═══ Provided entries ═══

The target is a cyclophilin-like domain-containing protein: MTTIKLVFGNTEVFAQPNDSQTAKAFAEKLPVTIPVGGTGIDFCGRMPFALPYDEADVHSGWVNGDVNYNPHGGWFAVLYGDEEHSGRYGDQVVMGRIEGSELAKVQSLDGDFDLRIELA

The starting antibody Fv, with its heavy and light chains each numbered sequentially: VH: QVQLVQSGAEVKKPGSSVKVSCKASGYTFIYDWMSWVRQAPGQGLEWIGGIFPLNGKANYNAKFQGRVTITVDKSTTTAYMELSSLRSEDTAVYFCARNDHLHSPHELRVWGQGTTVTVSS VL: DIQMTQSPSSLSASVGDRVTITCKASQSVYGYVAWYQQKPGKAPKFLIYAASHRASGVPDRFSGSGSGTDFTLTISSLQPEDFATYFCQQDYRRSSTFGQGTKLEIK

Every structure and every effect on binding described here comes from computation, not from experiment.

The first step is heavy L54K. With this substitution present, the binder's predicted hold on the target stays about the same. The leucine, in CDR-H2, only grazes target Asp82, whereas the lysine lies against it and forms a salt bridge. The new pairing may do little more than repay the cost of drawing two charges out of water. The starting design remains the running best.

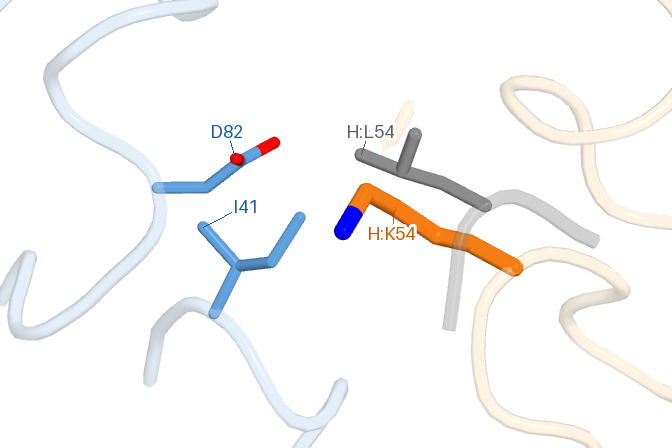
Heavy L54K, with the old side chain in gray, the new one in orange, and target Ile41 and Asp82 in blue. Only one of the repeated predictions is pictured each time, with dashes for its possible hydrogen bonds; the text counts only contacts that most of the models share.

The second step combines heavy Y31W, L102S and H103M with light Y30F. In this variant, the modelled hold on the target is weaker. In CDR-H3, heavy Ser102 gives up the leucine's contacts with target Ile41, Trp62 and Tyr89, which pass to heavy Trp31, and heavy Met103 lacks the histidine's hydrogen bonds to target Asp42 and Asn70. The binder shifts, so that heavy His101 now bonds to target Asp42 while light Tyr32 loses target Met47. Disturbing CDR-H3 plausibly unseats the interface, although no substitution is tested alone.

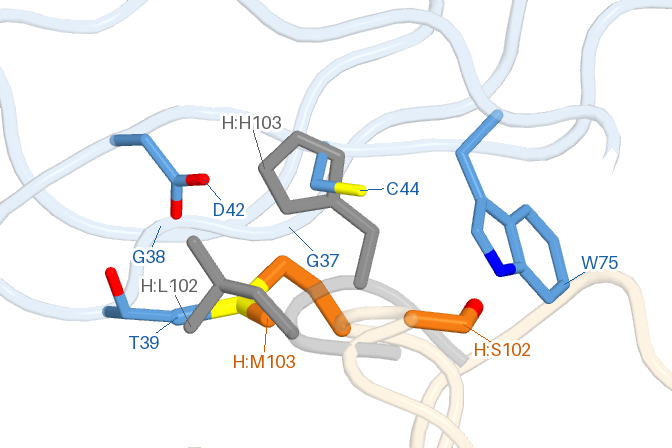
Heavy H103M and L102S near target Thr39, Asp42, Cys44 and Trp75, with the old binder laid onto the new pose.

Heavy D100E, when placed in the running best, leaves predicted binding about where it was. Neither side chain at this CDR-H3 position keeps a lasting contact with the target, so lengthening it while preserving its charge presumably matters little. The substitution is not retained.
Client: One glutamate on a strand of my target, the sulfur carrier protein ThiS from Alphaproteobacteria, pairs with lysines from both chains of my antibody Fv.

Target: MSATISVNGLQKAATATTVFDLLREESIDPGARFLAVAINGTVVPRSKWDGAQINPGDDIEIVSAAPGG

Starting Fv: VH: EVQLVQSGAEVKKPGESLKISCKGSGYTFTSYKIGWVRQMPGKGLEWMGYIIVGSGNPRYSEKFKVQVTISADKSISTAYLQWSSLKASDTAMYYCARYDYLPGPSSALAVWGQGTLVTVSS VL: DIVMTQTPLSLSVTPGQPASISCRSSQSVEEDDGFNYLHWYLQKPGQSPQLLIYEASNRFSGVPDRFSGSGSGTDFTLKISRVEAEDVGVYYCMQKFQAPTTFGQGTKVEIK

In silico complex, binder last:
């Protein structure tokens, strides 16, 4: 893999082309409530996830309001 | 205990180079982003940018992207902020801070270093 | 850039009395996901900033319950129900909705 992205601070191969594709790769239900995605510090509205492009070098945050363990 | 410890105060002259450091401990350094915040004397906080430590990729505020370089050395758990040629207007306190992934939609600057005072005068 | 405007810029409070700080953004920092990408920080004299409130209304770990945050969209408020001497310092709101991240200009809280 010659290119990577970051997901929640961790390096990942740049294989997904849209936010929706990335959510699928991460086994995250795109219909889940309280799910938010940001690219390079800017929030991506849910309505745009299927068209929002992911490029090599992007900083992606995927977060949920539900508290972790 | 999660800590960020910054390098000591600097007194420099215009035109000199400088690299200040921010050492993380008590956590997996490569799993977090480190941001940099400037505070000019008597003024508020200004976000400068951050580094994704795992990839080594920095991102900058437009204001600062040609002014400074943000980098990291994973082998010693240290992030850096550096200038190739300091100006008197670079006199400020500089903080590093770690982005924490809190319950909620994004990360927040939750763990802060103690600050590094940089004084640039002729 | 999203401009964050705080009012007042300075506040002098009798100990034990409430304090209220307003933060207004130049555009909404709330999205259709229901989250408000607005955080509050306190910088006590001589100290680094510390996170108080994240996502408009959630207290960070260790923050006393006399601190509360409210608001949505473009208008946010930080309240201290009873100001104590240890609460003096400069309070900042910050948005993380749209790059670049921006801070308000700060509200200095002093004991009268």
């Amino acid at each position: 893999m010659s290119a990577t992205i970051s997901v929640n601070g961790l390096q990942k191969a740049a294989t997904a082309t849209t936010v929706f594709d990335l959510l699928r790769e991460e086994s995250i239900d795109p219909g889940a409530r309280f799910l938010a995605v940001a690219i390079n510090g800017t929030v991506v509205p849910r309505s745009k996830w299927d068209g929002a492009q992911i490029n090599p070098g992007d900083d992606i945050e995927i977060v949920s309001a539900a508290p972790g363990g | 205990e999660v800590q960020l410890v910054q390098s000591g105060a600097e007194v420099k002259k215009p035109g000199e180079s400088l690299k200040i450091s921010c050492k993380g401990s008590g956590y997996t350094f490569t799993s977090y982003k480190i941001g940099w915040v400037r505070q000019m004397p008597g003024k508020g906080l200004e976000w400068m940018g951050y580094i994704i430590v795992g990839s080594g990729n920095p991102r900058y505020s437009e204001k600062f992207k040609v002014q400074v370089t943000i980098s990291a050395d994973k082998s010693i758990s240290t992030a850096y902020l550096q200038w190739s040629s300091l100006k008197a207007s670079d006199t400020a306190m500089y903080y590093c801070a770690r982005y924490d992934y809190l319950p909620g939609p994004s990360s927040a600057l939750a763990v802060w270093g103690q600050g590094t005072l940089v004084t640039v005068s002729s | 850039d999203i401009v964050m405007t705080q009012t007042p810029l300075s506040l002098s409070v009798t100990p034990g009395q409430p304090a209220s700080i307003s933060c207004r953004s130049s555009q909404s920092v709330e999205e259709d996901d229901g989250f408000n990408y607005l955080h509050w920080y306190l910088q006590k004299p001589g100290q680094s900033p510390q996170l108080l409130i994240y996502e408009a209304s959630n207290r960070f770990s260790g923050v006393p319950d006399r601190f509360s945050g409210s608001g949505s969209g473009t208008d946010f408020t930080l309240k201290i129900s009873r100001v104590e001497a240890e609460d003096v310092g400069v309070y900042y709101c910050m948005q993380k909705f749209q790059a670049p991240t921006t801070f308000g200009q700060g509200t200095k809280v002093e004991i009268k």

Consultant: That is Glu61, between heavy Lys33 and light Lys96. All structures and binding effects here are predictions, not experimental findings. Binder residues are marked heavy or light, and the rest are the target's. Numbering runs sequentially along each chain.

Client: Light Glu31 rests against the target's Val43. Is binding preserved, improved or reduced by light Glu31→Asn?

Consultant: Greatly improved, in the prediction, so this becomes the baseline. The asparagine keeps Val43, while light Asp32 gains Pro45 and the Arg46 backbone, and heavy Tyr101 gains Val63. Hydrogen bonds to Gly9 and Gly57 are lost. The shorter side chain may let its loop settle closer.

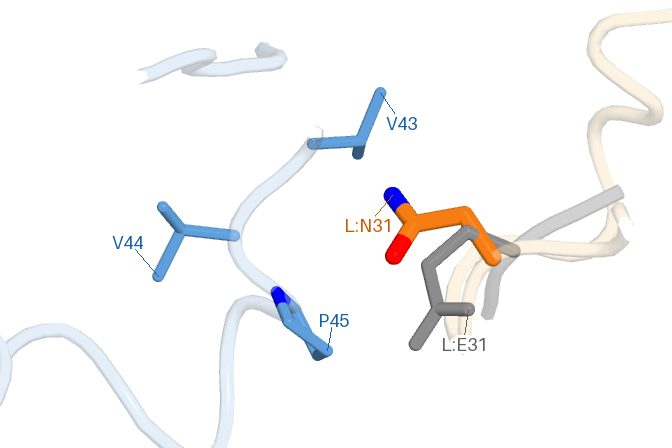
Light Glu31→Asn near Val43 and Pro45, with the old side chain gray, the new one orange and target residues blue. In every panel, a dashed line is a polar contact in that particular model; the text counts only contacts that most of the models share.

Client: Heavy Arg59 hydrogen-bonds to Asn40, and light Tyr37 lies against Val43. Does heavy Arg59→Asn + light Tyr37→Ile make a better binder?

═══

Take every line from the listing above that includes the word "improved" and copy it.

Client: Light Glu31 rests against the target's Val43. Is binding preserved, improved or reduced by light Glu31→Asn?
Consultant: Greatly improved, in the prediction, so this becomes the baseline. The asparagine keeps Val43, while light Asp32 gains Pro45 and the Arg46 backbone, and heavy Tyr101 gains Val63. Hydrogen bonds to Gly9 and Gly57 are lost. The shorter side chain may let its loop settle closer.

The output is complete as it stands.